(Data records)
────────────────────────────────────────

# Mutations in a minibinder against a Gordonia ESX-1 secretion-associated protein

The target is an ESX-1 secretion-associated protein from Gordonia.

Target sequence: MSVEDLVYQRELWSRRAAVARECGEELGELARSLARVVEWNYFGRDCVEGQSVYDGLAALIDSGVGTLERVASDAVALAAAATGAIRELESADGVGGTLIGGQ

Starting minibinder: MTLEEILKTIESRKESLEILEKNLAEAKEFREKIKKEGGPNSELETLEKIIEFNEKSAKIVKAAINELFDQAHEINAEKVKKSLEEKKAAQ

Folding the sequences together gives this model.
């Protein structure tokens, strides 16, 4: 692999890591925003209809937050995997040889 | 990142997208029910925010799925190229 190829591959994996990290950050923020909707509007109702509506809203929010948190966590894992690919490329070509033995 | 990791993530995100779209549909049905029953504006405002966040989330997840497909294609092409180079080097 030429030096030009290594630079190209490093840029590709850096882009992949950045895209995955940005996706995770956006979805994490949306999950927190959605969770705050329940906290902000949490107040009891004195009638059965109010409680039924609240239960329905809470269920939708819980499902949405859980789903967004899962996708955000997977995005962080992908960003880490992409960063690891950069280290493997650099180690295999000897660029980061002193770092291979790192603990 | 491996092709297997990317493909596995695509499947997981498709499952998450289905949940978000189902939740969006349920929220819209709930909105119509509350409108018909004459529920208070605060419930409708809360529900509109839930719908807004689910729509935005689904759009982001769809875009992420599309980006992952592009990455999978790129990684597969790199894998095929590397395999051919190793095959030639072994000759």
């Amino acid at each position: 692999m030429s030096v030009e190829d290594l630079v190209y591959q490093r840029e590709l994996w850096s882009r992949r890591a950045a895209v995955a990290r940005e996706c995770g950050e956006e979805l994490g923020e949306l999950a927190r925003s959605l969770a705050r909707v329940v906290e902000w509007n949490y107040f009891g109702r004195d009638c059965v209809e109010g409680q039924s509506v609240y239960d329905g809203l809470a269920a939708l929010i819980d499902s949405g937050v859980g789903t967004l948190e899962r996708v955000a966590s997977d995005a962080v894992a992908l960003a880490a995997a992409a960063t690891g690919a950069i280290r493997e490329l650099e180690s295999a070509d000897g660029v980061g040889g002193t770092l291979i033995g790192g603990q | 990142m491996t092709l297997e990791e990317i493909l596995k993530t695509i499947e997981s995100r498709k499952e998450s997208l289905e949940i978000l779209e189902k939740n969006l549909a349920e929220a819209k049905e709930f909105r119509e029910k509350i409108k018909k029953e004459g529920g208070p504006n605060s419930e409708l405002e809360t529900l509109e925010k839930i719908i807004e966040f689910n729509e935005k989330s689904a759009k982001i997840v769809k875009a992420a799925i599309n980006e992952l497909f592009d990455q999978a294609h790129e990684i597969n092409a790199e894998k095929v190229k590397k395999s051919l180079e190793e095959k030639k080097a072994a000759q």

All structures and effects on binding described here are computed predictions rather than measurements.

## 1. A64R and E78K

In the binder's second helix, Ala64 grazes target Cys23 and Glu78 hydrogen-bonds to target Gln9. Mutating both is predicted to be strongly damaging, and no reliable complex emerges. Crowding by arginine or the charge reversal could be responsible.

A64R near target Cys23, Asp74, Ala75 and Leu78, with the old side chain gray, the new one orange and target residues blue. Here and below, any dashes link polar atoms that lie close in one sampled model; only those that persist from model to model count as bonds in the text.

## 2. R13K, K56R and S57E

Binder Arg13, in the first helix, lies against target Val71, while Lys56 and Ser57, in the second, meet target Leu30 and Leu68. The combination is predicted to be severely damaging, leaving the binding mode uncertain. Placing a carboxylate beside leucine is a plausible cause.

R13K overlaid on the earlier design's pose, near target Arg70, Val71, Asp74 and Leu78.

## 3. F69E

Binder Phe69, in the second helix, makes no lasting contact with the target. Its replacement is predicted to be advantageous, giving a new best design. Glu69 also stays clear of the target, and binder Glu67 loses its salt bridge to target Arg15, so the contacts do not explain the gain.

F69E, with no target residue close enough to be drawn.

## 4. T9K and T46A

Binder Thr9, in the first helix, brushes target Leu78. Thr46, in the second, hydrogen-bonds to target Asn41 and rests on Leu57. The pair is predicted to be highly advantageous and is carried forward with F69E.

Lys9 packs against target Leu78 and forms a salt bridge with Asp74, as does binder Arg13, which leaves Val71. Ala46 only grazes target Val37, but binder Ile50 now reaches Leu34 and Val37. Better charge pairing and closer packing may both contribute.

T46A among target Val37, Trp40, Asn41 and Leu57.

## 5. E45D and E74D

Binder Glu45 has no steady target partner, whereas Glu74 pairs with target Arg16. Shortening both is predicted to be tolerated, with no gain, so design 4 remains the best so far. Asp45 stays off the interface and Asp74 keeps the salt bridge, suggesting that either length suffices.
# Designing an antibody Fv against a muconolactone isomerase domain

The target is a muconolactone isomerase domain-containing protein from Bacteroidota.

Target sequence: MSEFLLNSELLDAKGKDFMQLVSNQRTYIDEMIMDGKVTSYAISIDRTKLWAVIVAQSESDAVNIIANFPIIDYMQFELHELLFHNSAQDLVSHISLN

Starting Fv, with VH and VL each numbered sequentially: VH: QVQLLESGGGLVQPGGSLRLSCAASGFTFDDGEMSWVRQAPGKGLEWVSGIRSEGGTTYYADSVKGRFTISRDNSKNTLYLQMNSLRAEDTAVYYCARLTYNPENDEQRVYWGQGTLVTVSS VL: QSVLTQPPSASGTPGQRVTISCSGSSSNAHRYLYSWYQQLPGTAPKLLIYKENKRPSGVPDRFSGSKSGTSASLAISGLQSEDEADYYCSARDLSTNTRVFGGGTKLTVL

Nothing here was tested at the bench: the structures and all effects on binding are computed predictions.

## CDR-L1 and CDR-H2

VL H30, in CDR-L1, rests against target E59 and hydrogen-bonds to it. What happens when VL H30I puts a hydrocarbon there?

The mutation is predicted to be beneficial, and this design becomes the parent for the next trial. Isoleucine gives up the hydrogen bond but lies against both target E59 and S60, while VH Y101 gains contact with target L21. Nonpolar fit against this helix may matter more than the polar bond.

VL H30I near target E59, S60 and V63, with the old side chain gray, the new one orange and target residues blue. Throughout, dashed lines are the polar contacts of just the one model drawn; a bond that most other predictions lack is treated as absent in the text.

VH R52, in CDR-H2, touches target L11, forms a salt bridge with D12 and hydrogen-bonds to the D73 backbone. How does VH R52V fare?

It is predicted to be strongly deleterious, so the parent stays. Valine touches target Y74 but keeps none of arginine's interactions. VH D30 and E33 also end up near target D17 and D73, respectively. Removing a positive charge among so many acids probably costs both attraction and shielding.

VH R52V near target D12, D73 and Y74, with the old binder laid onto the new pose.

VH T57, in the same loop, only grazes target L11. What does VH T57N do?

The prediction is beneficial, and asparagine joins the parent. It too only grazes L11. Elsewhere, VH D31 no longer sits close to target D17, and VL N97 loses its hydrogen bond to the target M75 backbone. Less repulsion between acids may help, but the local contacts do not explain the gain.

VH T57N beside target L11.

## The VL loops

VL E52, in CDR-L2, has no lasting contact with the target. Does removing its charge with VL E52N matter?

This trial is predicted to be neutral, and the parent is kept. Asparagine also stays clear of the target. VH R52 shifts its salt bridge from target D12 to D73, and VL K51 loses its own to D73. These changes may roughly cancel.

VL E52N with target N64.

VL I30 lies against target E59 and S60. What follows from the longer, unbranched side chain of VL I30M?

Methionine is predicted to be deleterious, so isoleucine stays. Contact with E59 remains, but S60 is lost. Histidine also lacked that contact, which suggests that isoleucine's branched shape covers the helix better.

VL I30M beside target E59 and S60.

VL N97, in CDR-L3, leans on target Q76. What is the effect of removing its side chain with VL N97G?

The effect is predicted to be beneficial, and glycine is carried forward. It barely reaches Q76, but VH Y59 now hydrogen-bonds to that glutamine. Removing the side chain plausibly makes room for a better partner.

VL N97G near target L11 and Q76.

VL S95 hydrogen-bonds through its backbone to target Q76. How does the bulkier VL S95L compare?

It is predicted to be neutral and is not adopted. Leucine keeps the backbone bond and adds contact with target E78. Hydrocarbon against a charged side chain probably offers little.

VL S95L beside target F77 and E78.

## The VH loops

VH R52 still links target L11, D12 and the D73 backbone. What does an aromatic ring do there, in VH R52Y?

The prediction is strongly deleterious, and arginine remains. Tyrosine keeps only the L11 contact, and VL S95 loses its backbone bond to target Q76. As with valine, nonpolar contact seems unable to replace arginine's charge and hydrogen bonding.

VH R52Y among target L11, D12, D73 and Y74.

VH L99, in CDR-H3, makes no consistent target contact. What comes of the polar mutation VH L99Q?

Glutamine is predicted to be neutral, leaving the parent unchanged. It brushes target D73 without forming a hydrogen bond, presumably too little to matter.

────────────────────────────────────────

_TASK DIRECTIONS:_ As the answer, set down only the lines from the data above between the one holding "In the binder's" and the one holding "## 5. E45D and E74D", inclusive, exactly as they read.

_YOUR RESPONSE:_
In the binder's second helix, Ala64 grazes target Cys23 and Glu78 hydrogen-bonds to target Gln9. Mutating both is predicted to be strongly damaging, and no reliable complex emerges. Crowding by arginine or the charge reversal could be responsible.

A64R near target Cys23, Asp74, Ala75 and Leu78, with the old side chain gray, the new one orange and target residues blue. Here and below, any dashes link polar atoms that lie close in one sampled model; only those that persist from model to model count as bonds in the text.

## 2. R13K, K56R and S57E

Binder Arg13, in the first helix, lies against target Val71, while Lys56 and Ser57, in the second, meet target Leu30 and Leu68. The combination is predicted to be severely damaging, leaving the binding mode uncertain. Placing a carboxylate beside leucine is a plausible cause.

R13K overlaid on the earlier design's pose, near target Arg70, Val71, Asp74 and Leu78.

## 3. F69E

Binder Phe69, in the second helix, makes no lasting contact with the target. Its replacement is predicted to be advantageous, giving a new best design. Glu69 also stays clear of the target, and binder Glu67 loses its salt bridge to target Arg15, so the contacts do not explain the gain.

F69E, with no target residue close enough to be drawn.

## 4. T9K and T46A

Binder Thr9, in the first helix, brushes target Leu78. Thr46, in the second, hydrogen-bonds to target Asn41 and rests on Leu57. The pair is predicted to be highly advantageous and is carried forward with F69E.

Lys9 packs against target Leu78 and forms a salt bridge with Asp74, as does binder Arg13, which leaves Val71. Ala46 only grazes target Val37, but binder Ile50 now reaches Leu34 and Val37. Better charge pairing and closer packing may both contribute.

T46A among target Val37, Trp40, Asn41 and Leu57.

## 5. E45D and E74D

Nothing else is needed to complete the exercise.